[Start of section]
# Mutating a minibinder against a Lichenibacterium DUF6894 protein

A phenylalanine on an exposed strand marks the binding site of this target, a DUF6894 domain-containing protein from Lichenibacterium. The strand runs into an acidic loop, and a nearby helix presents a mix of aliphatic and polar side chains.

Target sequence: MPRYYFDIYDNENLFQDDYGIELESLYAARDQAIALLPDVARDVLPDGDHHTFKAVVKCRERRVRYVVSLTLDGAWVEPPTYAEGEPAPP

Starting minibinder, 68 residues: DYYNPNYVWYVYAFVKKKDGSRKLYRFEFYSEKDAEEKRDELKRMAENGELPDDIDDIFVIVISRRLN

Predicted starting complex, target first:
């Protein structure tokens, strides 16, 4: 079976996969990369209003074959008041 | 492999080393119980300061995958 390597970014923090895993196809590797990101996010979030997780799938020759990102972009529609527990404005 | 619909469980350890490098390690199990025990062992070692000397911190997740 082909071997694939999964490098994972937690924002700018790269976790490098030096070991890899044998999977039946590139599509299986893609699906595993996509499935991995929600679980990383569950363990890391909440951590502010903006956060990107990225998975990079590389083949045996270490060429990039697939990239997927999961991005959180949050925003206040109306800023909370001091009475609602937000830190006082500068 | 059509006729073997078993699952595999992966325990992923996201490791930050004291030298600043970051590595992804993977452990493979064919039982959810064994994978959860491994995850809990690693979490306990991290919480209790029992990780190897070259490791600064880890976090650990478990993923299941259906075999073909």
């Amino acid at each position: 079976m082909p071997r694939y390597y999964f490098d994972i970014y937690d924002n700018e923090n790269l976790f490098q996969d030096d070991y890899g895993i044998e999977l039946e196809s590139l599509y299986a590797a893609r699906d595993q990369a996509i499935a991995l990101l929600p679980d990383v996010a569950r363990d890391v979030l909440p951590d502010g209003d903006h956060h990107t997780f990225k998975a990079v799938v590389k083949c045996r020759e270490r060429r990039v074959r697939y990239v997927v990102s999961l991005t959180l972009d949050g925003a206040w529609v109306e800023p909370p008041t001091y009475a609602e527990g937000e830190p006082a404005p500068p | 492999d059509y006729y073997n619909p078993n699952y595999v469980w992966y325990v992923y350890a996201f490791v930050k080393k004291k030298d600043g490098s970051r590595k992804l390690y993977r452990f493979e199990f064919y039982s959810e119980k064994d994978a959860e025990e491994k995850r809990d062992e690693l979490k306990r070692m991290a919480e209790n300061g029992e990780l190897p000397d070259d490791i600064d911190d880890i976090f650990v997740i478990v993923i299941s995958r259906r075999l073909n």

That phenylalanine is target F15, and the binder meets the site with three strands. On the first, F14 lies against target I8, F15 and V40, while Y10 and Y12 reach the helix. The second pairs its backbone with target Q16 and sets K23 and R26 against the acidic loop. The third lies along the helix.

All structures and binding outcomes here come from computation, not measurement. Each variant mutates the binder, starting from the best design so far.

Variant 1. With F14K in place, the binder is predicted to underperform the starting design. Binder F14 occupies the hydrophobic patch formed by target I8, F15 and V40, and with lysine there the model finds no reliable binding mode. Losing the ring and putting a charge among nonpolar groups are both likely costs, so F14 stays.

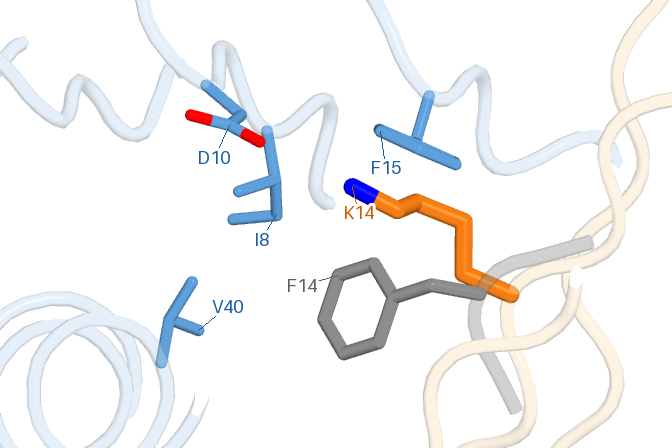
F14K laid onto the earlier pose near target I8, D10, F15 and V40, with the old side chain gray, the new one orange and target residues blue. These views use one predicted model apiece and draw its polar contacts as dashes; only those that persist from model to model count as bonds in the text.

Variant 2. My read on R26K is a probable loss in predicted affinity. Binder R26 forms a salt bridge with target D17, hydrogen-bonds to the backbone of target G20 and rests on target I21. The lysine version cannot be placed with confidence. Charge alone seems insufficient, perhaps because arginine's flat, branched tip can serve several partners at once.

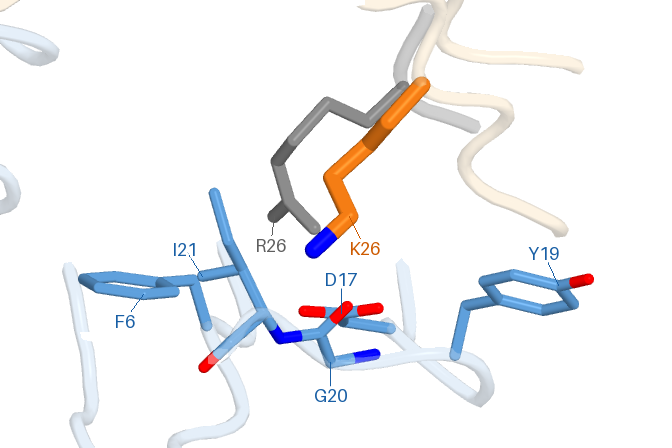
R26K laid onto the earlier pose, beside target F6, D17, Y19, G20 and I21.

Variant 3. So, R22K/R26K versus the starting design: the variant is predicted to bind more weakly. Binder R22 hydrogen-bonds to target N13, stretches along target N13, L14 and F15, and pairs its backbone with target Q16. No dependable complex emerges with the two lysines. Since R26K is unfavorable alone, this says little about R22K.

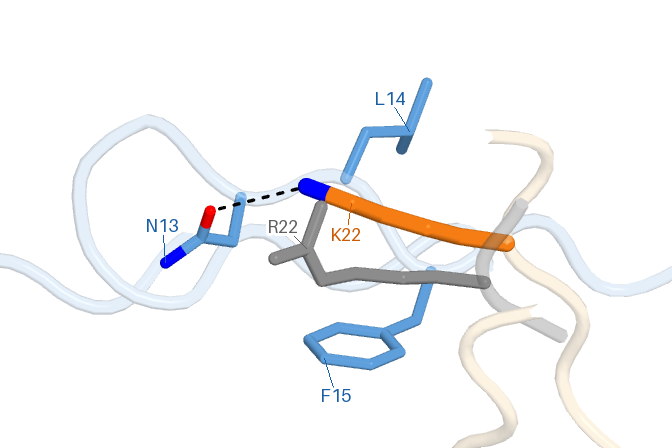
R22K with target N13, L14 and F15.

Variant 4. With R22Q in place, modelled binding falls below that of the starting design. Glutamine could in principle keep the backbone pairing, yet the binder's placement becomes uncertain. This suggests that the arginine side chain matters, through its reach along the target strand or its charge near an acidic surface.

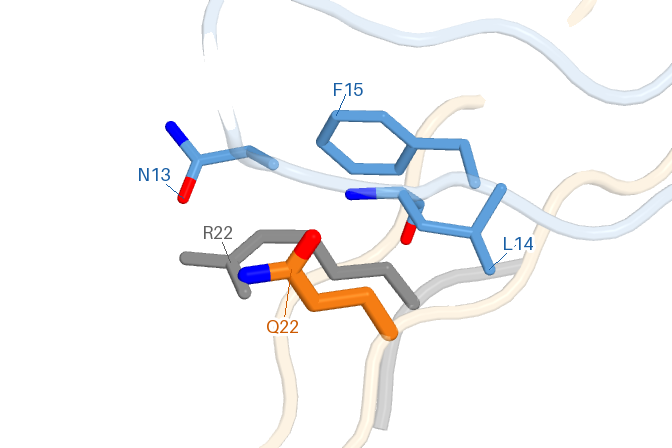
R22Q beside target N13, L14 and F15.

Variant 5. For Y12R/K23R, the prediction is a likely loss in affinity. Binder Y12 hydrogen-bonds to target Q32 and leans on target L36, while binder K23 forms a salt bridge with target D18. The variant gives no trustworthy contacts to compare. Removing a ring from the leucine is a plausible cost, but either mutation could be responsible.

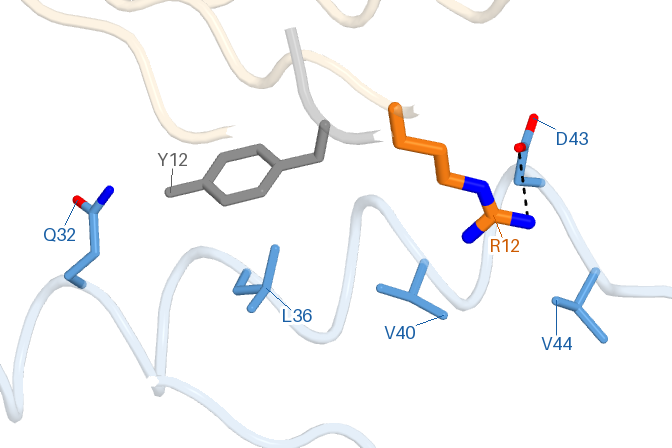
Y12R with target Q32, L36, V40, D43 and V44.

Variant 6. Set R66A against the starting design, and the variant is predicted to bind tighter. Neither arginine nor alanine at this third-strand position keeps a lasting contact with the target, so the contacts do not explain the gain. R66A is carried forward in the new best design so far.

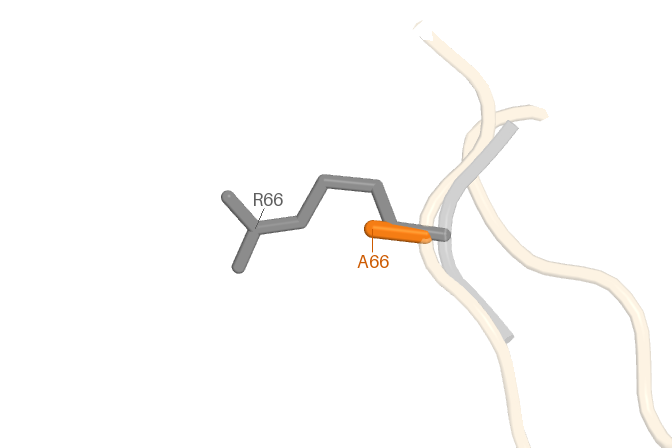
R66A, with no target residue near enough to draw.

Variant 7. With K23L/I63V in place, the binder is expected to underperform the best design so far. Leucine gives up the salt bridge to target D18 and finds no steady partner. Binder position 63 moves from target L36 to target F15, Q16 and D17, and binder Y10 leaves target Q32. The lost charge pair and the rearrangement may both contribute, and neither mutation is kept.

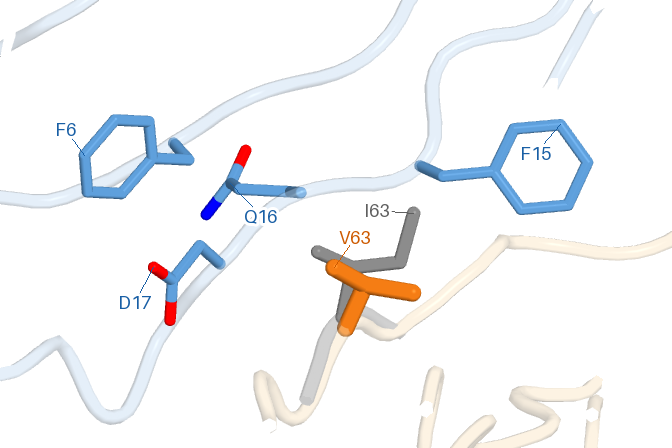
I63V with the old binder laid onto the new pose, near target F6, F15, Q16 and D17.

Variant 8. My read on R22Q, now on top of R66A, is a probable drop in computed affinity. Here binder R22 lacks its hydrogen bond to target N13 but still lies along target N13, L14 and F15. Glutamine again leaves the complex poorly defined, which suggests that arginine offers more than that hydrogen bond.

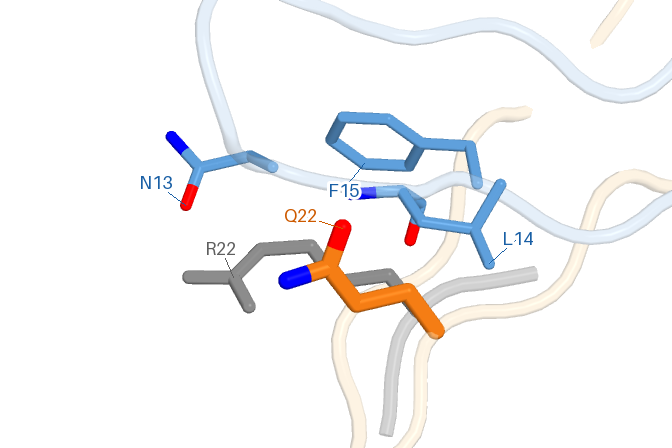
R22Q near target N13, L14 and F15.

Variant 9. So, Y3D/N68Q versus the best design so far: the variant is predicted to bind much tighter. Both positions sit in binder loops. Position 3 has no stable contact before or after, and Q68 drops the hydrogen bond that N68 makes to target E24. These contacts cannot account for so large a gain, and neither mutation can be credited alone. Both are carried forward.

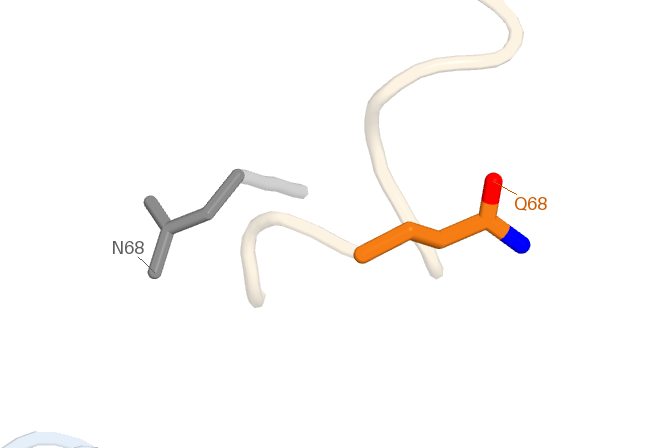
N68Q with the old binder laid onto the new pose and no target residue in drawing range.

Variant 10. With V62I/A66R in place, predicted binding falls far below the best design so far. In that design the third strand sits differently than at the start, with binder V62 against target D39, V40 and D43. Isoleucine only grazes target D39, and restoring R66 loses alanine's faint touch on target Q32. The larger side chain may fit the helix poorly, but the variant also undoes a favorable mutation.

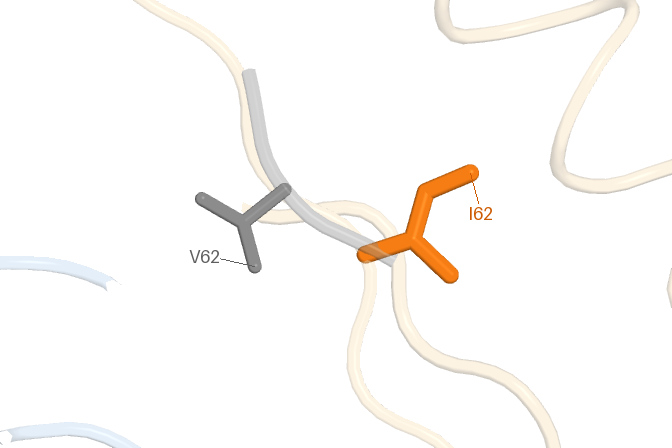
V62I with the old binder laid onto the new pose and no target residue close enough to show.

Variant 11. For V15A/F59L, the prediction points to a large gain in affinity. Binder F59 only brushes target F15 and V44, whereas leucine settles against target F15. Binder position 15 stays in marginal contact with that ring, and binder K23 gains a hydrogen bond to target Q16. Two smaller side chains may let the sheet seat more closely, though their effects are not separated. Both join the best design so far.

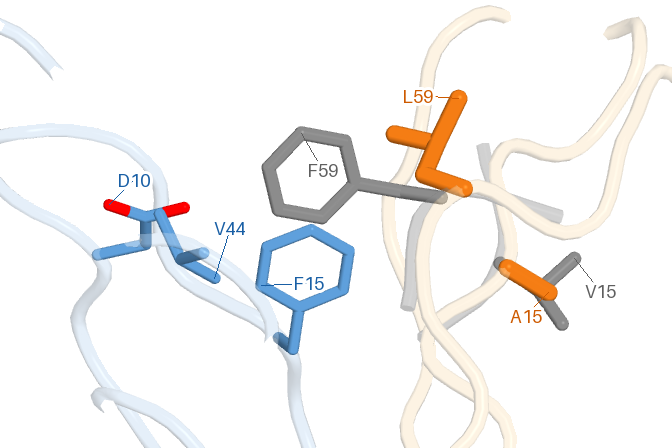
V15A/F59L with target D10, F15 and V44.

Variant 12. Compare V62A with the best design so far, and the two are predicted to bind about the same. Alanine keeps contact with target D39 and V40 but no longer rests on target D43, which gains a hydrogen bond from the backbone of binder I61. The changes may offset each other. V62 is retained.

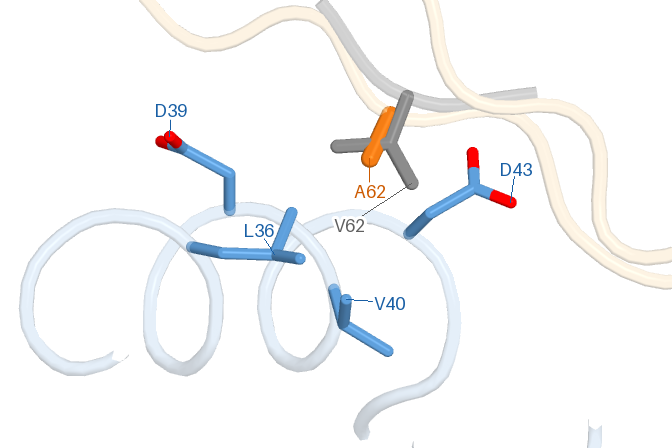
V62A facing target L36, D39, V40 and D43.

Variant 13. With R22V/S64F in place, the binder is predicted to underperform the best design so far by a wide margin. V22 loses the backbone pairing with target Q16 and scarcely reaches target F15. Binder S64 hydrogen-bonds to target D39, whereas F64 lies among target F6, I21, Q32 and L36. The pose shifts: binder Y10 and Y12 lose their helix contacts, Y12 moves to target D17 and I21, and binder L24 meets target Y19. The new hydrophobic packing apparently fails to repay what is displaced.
[End of section]
» **What is expected**
A single number, please: the count of lines above that contain the string "enough".

» **Result of the exercise**
2